◆ **The problem**
Collect the lines of the entries where "pairs" shows up.

========

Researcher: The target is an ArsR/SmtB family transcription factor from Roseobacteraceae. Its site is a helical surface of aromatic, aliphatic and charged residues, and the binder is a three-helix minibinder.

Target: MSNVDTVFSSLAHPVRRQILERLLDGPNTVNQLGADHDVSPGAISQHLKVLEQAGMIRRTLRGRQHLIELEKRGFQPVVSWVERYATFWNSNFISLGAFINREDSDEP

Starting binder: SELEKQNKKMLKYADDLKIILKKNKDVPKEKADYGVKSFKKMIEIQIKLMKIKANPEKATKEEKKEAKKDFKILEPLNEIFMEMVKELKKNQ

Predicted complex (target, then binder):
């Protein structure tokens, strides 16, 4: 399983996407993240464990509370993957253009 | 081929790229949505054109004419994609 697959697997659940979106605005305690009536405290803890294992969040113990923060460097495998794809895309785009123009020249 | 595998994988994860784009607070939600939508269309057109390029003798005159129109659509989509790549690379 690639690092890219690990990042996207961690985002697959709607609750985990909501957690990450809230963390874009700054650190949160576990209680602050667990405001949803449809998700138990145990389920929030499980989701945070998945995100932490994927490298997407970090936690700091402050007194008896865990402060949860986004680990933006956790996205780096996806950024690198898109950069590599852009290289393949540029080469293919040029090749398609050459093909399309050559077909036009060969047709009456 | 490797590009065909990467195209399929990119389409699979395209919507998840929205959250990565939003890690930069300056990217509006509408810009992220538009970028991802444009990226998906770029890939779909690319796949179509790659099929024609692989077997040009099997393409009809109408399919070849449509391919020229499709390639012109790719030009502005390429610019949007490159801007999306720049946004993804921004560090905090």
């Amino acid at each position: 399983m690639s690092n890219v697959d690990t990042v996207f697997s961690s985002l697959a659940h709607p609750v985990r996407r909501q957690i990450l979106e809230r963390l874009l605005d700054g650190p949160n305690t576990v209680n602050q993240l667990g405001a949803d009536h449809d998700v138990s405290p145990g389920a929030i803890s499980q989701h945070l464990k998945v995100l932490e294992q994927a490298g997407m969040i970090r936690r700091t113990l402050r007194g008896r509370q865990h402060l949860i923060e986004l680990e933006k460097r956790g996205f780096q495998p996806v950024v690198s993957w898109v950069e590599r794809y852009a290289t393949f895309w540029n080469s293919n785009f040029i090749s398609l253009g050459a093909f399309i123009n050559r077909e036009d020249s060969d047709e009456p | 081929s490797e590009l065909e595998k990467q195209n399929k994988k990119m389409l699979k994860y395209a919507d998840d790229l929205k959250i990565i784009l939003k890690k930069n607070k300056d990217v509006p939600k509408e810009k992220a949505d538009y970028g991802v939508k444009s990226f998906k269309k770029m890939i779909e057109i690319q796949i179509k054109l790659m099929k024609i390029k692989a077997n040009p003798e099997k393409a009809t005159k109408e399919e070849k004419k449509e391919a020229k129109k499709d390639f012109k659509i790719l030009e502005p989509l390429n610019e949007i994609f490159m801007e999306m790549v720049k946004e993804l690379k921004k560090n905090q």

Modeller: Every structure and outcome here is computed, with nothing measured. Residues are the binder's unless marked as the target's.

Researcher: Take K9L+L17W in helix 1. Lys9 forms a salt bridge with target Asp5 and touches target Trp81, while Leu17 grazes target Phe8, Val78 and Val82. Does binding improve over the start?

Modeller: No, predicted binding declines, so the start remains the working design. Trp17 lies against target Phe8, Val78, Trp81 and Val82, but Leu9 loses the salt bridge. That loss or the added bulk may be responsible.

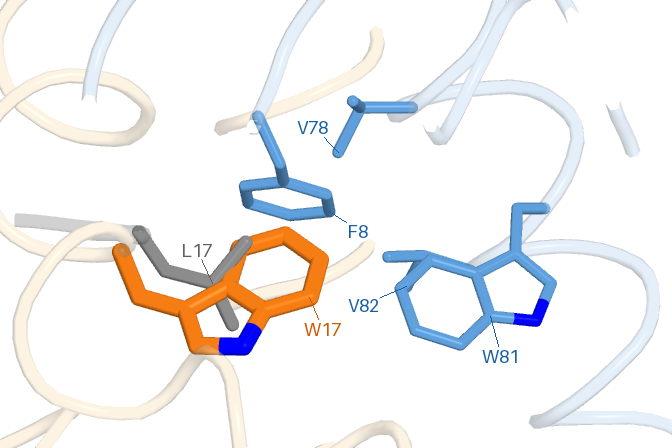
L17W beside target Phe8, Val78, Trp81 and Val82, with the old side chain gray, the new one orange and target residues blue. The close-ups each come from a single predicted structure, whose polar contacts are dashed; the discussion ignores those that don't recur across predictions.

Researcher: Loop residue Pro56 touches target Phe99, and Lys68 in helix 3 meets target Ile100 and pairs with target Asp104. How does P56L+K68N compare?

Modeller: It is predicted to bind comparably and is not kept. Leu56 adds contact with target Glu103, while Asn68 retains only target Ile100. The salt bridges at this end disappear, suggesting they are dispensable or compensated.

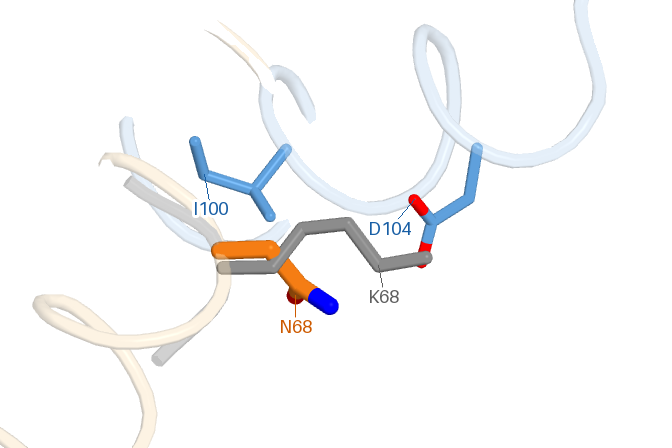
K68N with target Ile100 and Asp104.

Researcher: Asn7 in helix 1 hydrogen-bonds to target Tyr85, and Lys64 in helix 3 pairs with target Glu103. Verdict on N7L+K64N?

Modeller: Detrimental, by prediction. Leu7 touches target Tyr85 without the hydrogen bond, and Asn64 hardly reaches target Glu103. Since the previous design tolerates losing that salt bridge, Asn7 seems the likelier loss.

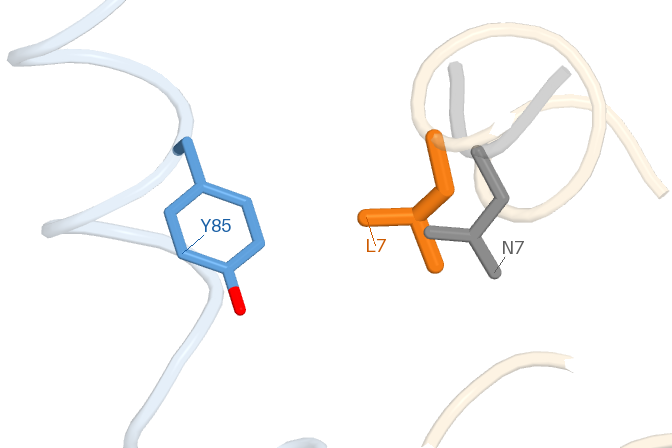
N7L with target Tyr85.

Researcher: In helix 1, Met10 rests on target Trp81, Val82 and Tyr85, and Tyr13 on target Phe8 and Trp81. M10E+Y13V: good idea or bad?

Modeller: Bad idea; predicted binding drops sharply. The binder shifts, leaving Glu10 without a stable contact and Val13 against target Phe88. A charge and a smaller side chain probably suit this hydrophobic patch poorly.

========

◆ **Completed task**
Researcher: Loop residue Pro56 touches target Phe99, and Lys68 in helix 3 meets target Ile100 and pairs with target Asp104. How does P56L+K68N compare?
Researcher: Asn7 in helix 1 hydrogen-bonds to target Tyr85, and Lys64 in helix 3 pairs with target Glu103. Verdict on N7L+K64N?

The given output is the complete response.